* _PROBLEM REQUIREMENTS_
This task calls for printing every entry exactly.

# # # # #

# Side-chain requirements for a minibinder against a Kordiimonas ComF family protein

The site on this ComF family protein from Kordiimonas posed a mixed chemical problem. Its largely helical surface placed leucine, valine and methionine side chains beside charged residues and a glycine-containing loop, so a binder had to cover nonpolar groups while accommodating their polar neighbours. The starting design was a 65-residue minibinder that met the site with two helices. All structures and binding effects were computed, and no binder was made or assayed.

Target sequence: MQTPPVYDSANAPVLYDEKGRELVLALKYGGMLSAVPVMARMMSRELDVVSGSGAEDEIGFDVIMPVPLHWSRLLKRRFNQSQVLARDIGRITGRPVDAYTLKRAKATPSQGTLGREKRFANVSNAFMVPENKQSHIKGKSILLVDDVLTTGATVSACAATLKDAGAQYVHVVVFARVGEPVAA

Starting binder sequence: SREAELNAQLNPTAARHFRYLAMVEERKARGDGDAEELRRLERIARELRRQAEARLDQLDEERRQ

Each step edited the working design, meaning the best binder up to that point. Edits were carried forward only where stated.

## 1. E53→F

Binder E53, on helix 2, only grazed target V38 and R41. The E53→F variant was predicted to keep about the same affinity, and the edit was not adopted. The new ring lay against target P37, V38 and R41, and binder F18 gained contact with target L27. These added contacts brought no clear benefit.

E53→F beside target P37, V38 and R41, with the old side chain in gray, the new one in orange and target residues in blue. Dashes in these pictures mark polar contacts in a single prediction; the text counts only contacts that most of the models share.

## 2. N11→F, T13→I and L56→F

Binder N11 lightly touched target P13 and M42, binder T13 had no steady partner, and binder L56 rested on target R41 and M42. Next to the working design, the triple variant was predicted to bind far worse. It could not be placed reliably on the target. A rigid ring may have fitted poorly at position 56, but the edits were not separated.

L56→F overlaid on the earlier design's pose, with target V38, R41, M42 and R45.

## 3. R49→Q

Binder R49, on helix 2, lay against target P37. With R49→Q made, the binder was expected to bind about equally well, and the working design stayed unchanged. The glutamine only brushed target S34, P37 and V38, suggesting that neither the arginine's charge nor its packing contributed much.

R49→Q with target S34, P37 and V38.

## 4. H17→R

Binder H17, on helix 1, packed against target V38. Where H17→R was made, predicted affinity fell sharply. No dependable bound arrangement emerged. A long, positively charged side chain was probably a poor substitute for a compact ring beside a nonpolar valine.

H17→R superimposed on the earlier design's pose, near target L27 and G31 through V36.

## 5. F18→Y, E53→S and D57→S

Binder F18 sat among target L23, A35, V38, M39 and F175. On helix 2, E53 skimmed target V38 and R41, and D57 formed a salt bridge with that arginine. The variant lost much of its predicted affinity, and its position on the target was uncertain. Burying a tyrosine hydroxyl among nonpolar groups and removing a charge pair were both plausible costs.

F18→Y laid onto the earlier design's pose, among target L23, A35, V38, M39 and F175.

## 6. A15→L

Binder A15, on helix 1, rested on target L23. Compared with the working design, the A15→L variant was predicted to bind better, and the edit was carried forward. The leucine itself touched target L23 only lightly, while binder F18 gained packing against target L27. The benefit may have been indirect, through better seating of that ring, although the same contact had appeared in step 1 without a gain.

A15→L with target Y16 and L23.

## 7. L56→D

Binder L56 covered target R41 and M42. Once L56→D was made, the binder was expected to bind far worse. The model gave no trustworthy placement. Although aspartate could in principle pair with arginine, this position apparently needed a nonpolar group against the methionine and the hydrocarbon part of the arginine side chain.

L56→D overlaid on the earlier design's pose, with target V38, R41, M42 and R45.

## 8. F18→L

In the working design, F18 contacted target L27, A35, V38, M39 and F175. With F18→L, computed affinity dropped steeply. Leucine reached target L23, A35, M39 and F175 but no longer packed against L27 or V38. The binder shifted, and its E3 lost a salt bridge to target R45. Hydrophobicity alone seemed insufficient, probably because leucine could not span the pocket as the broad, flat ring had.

# # # # #

* _REPLY_
# Side-chain requirements for a minibinder against a Kordiimonas ComF family protein

The site on this ComF family protein from Kordiimonas posed a mixed chemical problem. Its largely helical surface placed leucine, valine and methionine side chains beside charged residues and a glycine-containing loop, so a binder had to cover nonpolar groups while accommodating their polar neighbours. The starting design was a 65-residue minibinder that met the site with two helices. All structures and binding effects were computed, and no binder was made or assayed.

Target sequence: MQTPPVYDSANAPVLYDEKGRELVLALKYGGMLSAVPVMARMMSRELDVVSGSGAEDEIGFDVIMPVPLHWSRLLKRRFNQSQVLARDIGRITGRPVDAYTLKRAKATPSQGTLGREKRFANVSNAFMVPENKQSHIKGKSILLVDDVLTTGATVSACAATLKDAGAQYVHVVVFARVGEPVAA

Starting binder sequence: SREAELNAQLNPTAARHFRYLAMVEERKARGDGDAEELRRLERIARELRRQAEARLDQLDEERRQ

Each step edited the working design, meaning the best binder up to that point. Edits were carried forward only where stated.

## 1. E53→F

Binder E53, on helix 2, only grazed target V38 and R41. The E53→F variant was predicted to keep about the same affinity, and the edit was not adopted. The new ring lay against target P37, V38 and R41, and binder F18 gained contact with target L27. These added contacts brought no clear benefit.

E53→F beside target P37, V38 and R41, with the old side chain in gray, the new one in orange and target residues in blue. Dashes in these pictures mark polar contacts in a single prediction; the text counts only contacts that most of the models share.

## 2. N11→F, T13→I and L56→F

Binder N11 lightly touched target P13 and M42, binder T13 had no steady partner, and binder L56 rested on target R41 and M42. Next to the working design, the triple variant was predicted to bind far worse. It could not be placed reliably on the target. A rigid ring may have fitted poorly at position 56, but the edits were not separated.

L56→F overlaid on the earlier design's pose, with target V38, R41, M42 and R45.

## 3. R49→Q

Binder R49, on helix 2, lay against target P37. With R49→Q made, the binder was expected to bind about equally well, and the working design stayed unchanged. The glutamine only brushed target S34, P37 and V38, suggesting that neither the arginine's charge nor its packing contributed much.

R49→Q with target S34, P37 and V38.

## 4. H17→R

Binder H17, on helix 1, packed against target V38. Where H17→R was made, predicted affinity fell sharply. No dependable bound arrangement emerged. A long, positively charged side chain was probably a poor substitute for a compact ring beside a nonpolar valine.

H17→R superimposed on the earlier design's pose, near target L27 and G31 through V36.

## 5. F18→Y, E53→S and D57→S

Binder F18 sat among target L23, A35, V38, M39 and F175. On helix 2, E53 skimmed target V38 and R41, and D57 formed a salt bridge with that arginine. The variant lost much of its predicted affinity, and its position on the target was uncertain. Burying a tyrosine hydroxyl among nonpolar groups and removing a charge pair were both plausible costs.

F18→Y laid onto the earlier design's pose, among target L23, A35, V38, M39 and F175.

## 6. A15→L

Binder A15, on helix 1, rested on target L23. Compared with the working design, the A15→L variant was predicted to bind better, and the edit was carried forward. The leucine itself touched target L23 only lightly, while binder F18 gained packing against target L27. The benefit may have been indirect, through better seating of that ring, although the same contact had appeared in step 1 without a gain.

A15→L with target Y16 and L23.

## 7. L56→D

Binder L56 covered target R41 and M42. Once L56→D was made, the binder was expected to bind far worse. The model gave no trustworthy placement. Although aspartate could in principle pair with arginine, this position apparently needed a nonpolar group against the methionine and the hydrocarbon part of the arginine side chain.

L56→D overlaid on the earlier design's pose, with target V38, R41, M42 and R45.

## 8. F18→L

In the working design, F18 contacted target L27, A35, V38, M39 and F175. With F18→L, computed affinity dropped steeply. Leucine reached target L23, A35, M39 and F175 but no longer packed against L27 or V38. The binder shifted, and its E3 lost a salt bridge to target R45. Hydrophobicity alone seemed insufficient, probably because leucine could not span the pocket as the broad, flat ring had.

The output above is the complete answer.